Data to process:

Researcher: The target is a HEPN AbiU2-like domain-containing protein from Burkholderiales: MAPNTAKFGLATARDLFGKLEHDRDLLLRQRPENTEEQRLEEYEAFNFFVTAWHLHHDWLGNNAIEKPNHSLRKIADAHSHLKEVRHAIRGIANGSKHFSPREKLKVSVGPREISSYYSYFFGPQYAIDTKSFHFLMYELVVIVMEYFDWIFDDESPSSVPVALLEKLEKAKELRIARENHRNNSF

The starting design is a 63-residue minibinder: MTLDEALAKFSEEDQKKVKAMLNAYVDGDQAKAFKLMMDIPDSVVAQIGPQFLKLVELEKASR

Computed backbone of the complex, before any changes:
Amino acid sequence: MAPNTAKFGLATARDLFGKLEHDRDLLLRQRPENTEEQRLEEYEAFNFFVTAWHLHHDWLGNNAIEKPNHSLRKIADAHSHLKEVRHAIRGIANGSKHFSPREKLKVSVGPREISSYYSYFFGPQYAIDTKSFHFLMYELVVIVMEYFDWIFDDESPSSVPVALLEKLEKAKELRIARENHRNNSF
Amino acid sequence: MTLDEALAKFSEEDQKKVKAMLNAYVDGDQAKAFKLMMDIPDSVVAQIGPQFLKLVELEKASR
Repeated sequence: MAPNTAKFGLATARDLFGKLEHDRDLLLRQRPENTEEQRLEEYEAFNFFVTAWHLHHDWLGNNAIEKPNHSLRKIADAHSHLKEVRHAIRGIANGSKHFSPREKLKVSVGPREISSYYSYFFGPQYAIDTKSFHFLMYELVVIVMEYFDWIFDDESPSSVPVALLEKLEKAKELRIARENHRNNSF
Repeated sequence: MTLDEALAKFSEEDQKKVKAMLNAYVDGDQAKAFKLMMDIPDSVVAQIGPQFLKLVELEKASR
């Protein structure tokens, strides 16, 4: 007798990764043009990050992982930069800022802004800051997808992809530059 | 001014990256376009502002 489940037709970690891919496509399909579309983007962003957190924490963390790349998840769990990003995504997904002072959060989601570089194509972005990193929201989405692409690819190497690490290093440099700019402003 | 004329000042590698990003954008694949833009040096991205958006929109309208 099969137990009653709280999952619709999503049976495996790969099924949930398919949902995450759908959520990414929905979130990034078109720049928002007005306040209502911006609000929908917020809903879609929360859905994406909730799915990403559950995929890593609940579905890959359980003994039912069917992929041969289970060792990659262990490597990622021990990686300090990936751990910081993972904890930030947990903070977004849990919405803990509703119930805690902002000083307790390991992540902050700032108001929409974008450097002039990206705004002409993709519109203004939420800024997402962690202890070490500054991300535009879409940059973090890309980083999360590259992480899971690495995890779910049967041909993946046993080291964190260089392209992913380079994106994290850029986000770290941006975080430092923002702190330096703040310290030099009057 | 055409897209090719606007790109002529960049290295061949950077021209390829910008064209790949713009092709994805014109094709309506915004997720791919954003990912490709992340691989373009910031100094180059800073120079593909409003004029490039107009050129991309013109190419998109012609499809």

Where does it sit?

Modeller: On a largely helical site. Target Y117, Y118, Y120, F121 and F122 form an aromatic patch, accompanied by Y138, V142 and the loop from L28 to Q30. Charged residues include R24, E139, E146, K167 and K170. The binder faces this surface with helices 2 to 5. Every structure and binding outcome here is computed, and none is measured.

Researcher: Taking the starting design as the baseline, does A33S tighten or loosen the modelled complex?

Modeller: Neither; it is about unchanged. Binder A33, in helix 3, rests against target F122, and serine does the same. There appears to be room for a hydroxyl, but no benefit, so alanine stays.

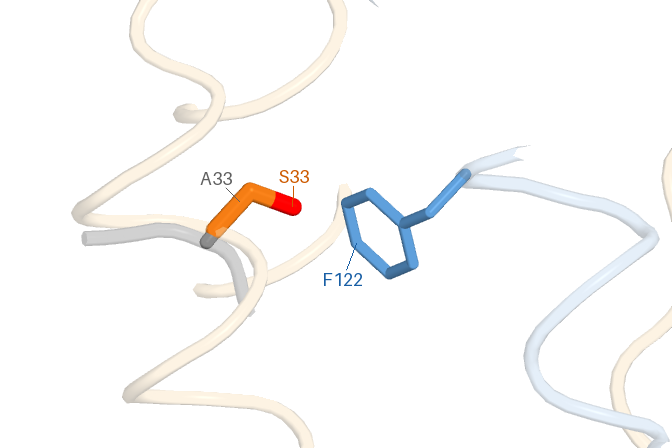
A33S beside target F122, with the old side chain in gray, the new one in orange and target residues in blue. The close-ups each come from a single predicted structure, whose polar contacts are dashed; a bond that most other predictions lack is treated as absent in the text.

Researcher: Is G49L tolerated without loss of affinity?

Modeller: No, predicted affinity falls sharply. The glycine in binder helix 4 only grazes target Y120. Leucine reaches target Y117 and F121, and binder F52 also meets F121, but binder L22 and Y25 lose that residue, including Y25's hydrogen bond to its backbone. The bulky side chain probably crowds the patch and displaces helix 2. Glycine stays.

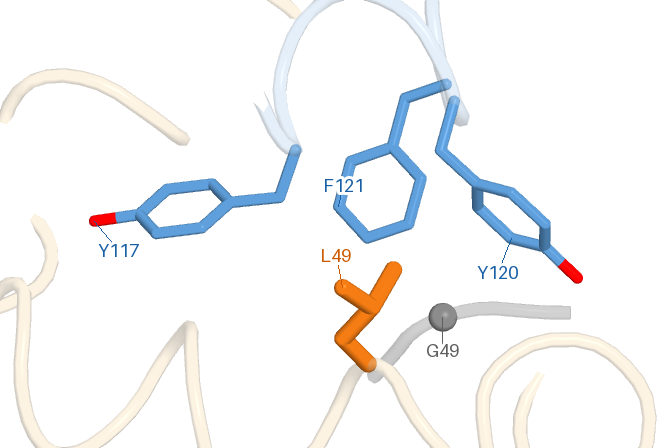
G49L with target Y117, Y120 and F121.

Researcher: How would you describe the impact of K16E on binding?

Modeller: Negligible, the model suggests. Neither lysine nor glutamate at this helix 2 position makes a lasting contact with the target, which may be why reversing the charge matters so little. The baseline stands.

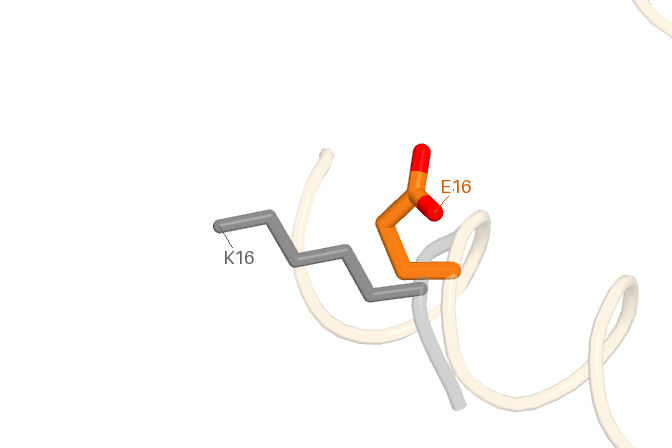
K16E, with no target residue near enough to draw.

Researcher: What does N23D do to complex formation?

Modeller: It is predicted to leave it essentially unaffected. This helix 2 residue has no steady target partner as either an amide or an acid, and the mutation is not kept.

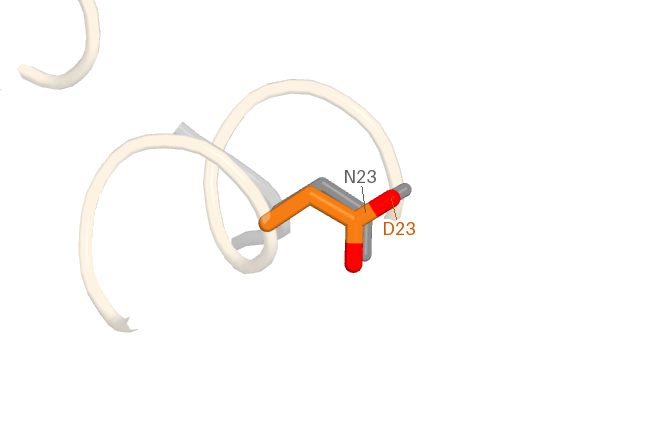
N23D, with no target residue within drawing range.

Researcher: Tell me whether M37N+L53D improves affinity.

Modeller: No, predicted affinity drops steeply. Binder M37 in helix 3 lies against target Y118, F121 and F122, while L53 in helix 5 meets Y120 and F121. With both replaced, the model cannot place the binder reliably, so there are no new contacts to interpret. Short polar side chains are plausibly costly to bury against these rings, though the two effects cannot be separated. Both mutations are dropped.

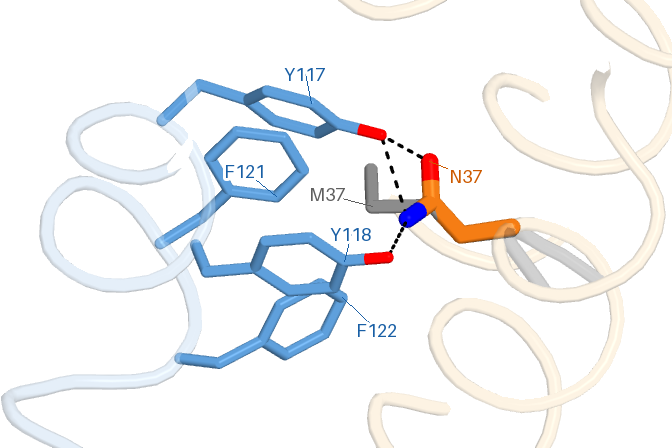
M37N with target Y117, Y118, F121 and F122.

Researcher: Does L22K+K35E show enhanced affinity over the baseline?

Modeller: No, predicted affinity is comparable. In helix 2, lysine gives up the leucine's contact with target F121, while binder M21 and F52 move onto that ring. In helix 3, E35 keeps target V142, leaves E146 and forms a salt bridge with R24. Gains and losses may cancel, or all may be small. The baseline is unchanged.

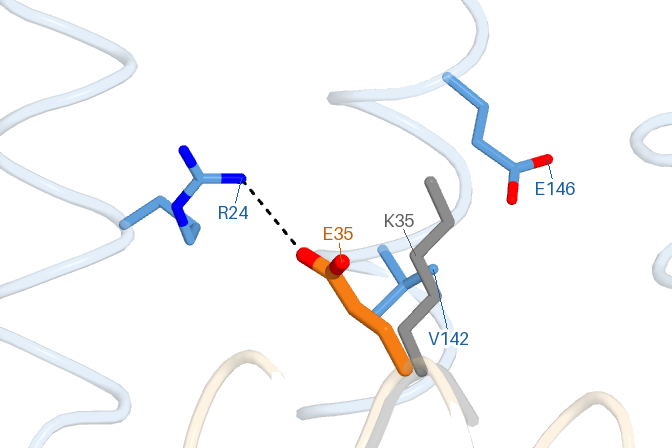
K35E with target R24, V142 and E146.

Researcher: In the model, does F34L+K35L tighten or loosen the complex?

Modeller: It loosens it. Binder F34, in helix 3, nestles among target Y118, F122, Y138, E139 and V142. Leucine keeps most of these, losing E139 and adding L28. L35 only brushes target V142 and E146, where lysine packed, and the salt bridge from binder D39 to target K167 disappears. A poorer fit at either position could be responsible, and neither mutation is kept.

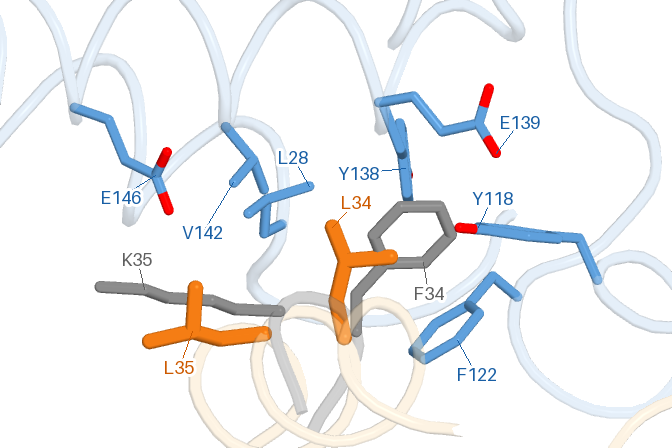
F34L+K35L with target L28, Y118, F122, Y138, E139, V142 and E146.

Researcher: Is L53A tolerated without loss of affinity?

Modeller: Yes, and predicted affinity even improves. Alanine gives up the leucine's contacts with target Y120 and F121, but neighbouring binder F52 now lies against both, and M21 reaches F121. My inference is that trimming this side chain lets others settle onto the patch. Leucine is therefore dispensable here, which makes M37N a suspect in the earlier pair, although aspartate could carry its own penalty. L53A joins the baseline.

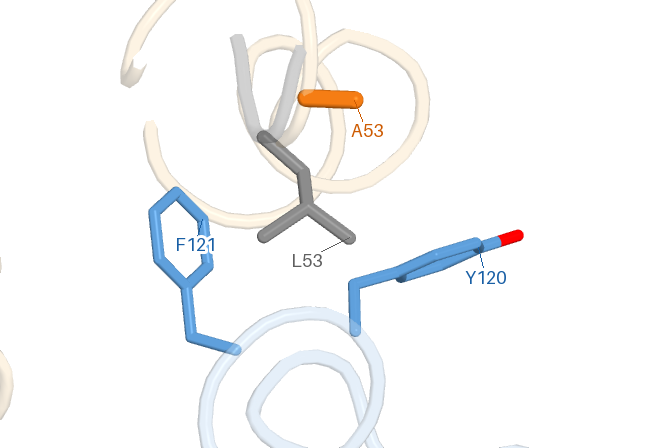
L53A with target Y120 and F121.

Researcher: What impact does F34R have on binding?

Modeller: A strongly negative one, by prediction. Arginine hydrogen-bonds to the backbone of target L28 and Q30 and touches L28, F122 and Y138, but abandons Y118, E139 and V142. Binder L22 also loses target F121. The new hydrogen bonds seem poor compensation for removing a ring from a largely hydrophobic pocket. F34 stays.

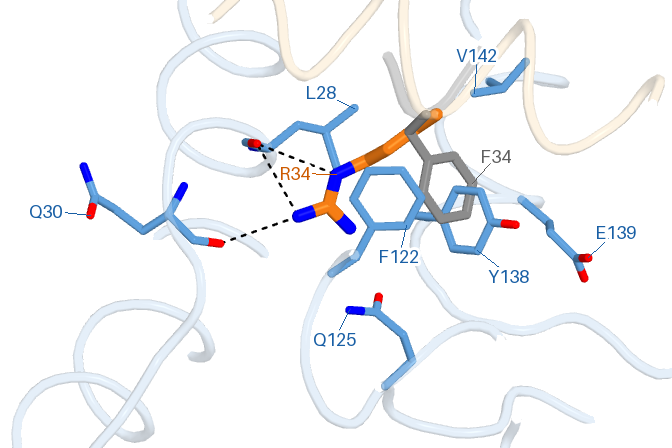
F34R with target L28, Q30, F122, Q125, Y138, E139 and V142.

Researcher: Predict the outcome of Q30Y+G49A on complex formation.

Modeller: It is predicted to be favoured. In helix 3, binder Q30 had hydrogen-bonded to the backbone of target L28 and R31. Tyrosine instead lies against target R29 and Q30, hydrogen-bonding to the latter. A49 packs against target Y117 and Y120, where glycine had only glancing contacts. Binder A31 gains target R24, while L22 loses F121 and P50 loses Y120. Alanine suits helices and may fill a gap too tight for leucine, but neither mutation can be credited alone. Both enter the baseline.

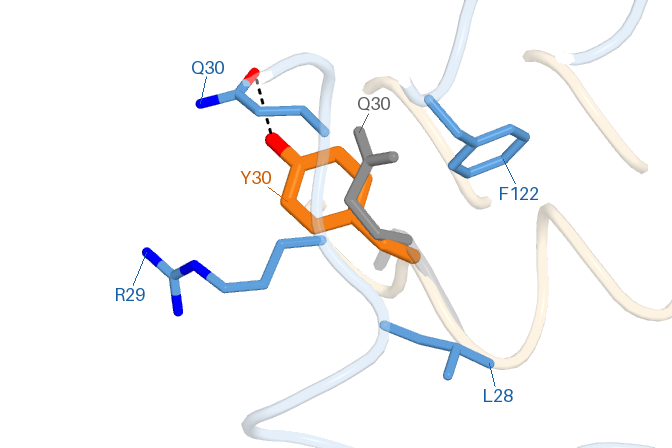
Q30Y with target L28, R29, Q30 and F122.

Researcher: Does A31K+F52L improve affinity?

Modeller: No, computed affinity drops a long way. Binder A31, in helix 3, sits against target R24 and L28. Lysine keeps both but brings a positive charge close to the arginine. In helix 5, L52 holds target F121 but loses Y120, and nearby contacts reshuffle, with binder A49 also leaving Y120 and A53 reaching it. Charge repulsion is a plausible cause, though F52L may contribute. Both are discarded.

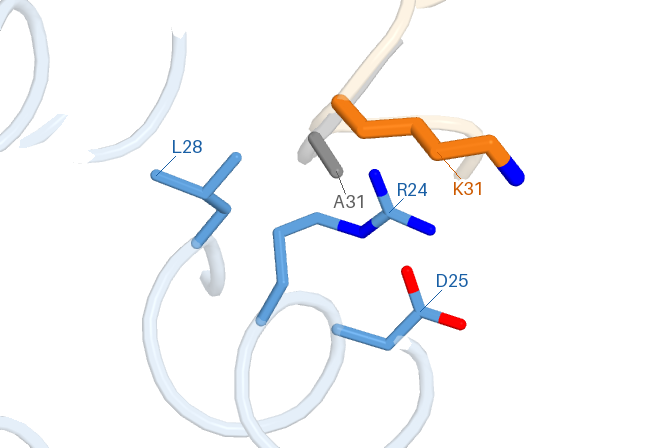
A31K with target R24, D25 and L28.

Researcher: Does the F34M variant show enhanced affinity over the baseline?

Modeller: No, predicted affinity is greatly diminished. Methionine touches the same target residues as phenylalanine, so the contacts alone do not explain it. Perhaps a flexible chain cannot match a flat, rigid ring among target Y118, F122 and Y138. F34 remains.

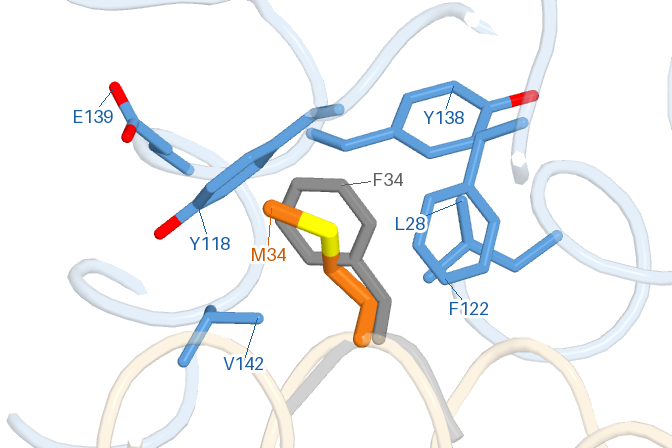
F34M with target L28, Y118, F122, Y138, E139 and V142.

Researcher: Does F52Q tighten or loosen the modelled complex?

What this task involves: Considering only the data above, return the lines in which "that" occurs.

Answer box:
A33S beside target F122, with the old side chain in gray, the new one in orange and target residues in blue. The close-ups each come from a single predicted structure, whose polar contacts are dashed; a bond that most other predictions lack is treated as absent in the text.
Modeller: No, predicted affinity falls sharply. The glycine in binder helix 4 only grazes target Y120. Leucine reaches target Y117 and F121, and binder F52 also meets F121, but binder L22 and Y25 lose that residue, including Y25's hydrogen bond to its backbone. The bulky side chain probably crowds the patch and displaces helix 2. Glycine stays.
Modeller: No, predicted affinity is comparable. In helix 2, lysine gives up the leucine's contact with target F121, while binder M21 and F52 move onto that ring. In helix 3, E35 keeps target V142, leaves E146 and forms a salt bridge with R24. Gains and losses may cancel, or all may be small. The baseline is unchanged.
Modeller: Yes, and predicted affinity even improves. Alanine gives up the leucine's contacts with target Y120 and F121, but neighbouring binder F52 now lies against both, and M21 reaches F121. My inference is that trimming this side chain lets others settle onto the patch. Leucine is therefore dispensable here, which makes M37N a suspect in the earlier pair, although aspartate could carry its own penalty. L53A joins the baseline.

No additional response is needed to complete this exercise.